Data records
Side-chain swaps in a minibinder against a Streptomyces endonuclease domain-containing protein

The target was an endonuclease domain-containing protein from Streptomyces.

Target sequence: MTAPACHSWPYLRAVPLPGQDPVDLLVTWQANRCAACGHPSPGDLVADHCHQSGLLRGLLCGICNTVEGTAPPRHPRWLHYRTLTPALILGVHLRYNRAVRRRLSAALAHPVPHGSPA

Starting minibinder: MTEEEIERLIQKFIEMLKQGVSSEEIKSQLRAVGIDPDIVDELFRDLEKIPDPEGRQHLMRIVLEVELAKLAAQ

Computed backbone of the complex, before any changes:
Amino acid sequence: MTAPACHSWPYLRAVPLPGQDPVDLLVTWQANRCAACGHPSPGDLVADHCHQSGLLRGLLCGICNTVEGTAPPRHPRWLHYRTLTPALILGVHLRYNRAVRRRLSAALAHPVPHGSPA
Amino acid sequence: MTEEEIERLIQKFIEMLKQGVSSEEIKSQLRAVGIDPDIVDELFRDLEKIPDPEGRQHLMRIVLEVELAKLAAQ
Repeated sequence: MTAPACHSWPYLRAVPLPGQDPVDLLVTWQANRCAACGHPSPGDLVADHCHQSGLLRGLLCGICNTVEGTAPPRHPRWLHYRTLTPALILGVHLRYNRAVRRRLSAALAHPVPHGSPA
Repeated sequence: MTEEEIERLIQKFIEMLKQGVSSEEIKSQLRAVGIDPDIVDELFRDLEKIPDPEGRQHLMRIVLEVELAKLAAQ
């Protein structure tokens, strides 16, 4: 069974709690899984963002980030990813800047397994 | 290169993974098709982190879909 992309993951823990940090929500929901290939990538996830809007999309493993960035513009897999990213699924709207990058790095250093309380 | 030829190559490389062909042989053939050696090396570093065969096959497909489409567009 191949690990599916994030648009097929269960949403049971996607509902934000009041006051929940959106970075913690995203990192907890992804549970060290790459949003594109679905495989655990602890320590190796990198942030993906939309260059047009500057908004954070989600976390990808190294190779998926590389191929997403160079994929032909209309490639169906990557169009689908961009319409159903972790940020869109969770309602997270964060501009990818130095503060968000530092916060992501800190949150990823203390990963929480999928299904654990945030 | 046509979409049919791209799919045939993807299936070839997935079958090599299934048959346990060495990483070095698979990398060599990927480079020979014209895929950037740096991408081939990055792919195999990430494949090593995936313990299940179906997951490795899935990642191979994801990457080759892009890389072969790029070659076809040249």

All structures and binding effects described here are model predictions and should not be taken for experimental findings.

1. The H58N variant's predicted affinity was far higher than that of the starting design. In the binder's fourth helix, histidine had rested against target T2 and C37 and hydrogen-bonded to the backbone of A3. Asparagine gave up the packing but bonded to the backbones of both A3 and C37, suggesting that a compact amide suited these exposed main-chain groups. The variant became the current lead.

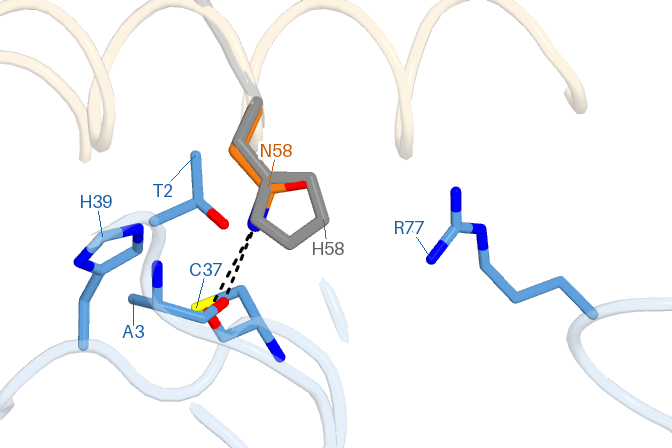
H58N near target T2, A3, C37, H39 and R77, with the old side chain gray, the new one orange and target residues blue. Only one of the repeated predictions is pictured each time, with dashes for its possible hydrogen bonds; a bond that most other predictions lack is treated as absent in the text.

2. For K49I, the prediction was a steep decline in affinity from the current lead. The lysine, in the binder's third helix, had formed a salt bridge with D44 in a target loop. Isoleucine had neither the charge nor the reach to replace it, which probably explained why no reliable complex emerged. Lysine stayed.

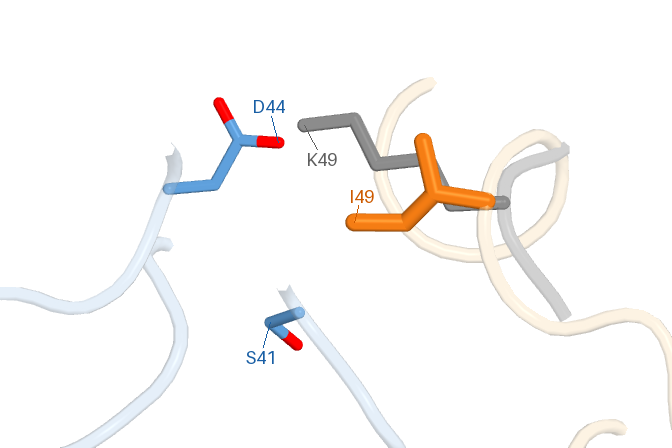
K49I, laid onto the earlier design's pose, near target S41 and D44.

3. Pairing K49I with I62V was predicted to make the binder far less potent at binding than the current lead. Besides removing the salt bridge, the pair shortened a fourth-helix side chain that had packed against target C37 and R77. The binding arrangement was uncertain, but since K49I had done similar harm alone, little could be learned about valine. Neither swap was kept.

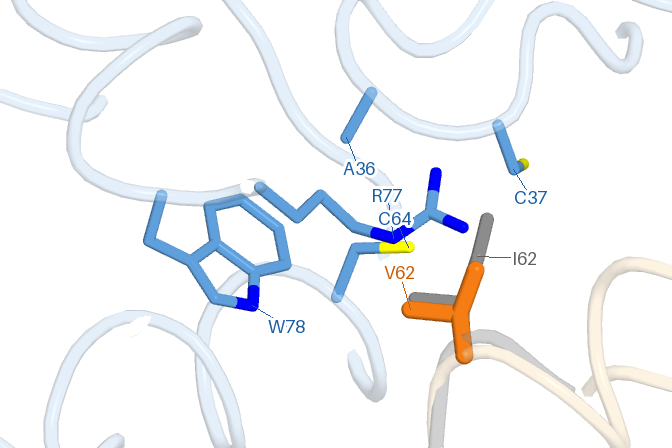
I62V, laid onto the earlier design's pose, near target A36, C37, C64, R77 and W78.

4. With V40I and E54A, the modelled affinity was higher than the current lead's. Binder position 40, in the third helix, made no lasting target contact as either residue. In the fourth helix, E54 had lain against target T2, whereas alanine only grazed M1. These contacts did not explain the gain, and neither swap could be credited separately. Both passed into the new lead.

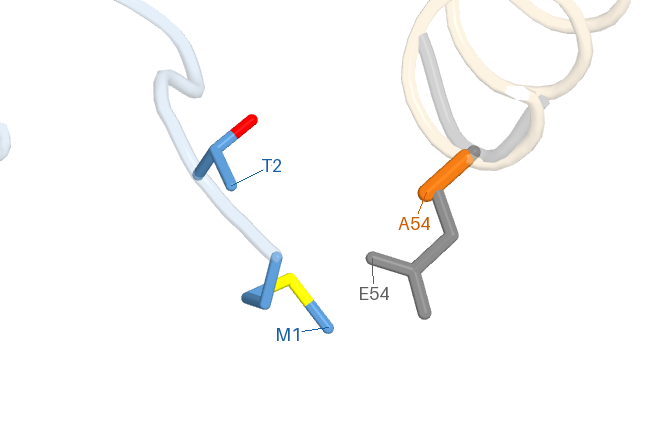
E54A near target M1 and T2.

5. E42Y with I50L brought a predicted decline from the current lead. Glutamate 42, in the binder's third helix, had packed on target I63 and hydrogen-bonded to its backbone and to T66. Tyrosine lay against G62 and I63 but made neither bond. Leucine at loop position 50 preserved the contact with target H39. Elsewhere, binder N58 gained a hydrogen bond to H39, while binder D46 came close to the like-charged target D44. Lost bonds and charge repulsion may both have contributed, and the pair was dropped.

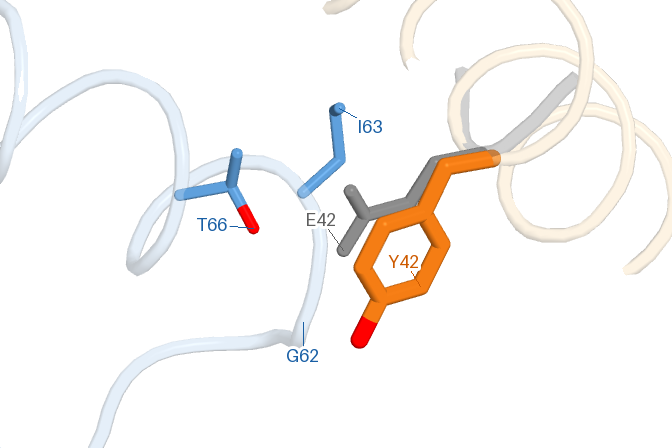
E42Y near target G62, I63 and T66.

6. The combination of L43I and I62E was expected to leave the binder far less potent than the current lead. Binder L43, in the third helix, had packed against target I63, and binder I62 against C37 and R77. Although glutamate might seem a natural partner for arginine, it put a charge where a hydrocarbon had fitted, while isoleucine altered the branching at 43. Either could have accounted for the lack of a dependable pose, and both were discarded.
* * *
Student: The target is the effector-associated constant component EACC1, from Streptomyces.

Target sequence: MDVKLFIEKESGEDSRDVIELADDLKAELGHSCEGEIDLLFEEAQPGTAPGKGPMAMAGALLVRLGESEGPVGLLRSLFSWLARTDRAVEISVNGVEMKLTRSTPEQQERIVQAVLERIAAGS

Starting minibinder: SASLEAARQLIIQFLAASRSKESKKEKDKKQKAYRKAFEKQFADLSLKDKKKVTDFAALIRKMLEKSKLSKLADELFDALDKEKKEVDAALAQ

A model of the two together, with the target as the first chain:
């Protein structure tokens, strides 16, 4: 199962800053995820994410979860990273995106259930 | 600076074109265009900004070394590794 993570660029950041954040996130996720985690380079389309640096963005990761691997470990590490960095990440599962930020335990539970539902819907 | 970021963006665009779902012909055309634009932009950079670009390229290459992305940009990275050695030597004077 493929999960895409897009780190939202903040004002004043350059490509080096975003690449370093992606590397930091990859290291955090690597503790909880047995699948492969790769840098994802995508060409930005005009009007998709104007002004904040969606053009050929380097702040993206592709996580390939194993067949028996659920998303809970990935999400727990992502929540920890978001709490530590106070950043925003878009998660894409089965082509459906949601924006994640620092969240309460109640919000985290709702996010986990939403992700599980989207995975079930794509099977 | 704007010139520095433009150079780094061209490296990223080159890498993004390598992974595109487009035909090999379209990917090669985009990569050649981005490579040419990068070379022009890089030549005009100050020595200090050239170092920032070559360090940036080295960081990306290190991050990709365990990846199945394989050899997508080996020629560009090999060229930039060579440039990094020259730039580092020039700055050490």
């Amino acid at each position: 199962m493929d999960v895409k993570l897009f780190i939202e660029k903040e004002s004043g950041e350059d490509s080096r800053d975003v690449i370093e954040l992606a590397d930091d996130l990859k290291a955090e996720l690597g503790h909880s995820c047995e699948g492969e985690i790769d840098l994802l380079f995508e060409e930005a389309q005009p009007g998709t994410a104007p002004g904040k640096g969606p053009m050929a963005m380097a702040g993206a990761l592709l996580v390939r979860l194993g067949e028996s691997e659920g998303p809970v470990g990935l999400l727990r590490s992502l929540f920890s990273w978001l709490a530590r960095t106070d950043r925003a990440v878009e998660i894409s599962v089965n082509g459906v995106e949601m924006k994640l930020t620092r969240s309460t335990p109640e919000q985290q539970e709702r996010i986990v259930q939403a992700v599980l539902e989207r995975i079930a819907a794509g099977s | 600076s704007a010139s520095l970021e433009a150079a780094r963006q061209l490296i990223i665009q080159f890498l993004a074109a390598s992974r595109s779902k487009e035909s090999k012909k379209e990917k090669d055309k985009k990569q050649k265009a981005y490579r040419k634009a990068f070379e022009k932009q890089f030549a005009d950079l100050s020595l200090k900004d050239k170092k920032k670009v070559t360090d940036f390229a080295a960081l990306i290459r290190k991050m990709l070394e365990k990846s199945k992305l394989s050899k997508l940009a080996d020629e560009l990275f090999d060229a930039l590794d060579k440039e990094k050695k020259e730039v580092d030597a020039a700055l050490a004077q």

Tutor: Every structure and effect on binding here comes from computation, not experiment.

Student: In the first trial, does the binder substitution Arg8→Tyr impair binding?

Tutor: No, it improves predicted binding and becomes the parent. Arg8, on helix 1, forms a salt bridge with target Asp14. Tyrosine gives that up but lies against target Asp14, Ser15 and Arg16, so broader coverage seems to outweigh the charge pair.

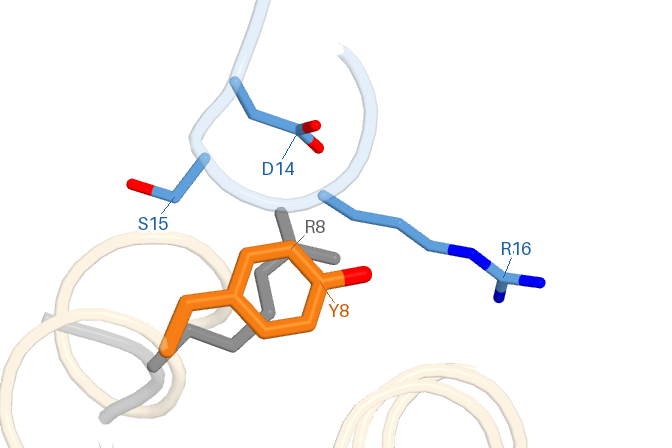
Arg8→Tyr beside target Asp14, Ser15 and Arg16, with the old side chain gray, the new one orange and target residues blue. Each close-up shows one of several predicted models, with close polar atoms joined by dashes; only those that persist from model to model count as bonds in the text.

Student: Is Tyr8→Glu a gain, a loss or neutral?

#### ASSIGNMENT
Scan the lines above for "All structures and" and for "1. The H58N". Repeat exactly the line holding each of them and every line in between.

#### ANSWER TO THIS PROBLEM
All structures and binding effects described here are model predictions and should not be taken for experimental findings.

1. The H58N variant's predicted affinity was far higher than that of the starting design. In the binder's fourth helix, histidine had rested against target T2 and C37 and hydrogen-bonded to the backbone of A3. Asparagine gave up the packing but bonded to the backbones of both A3 and C37, suggesting that a compact amide suited these exposed main-chain groups. The variant became the current lead.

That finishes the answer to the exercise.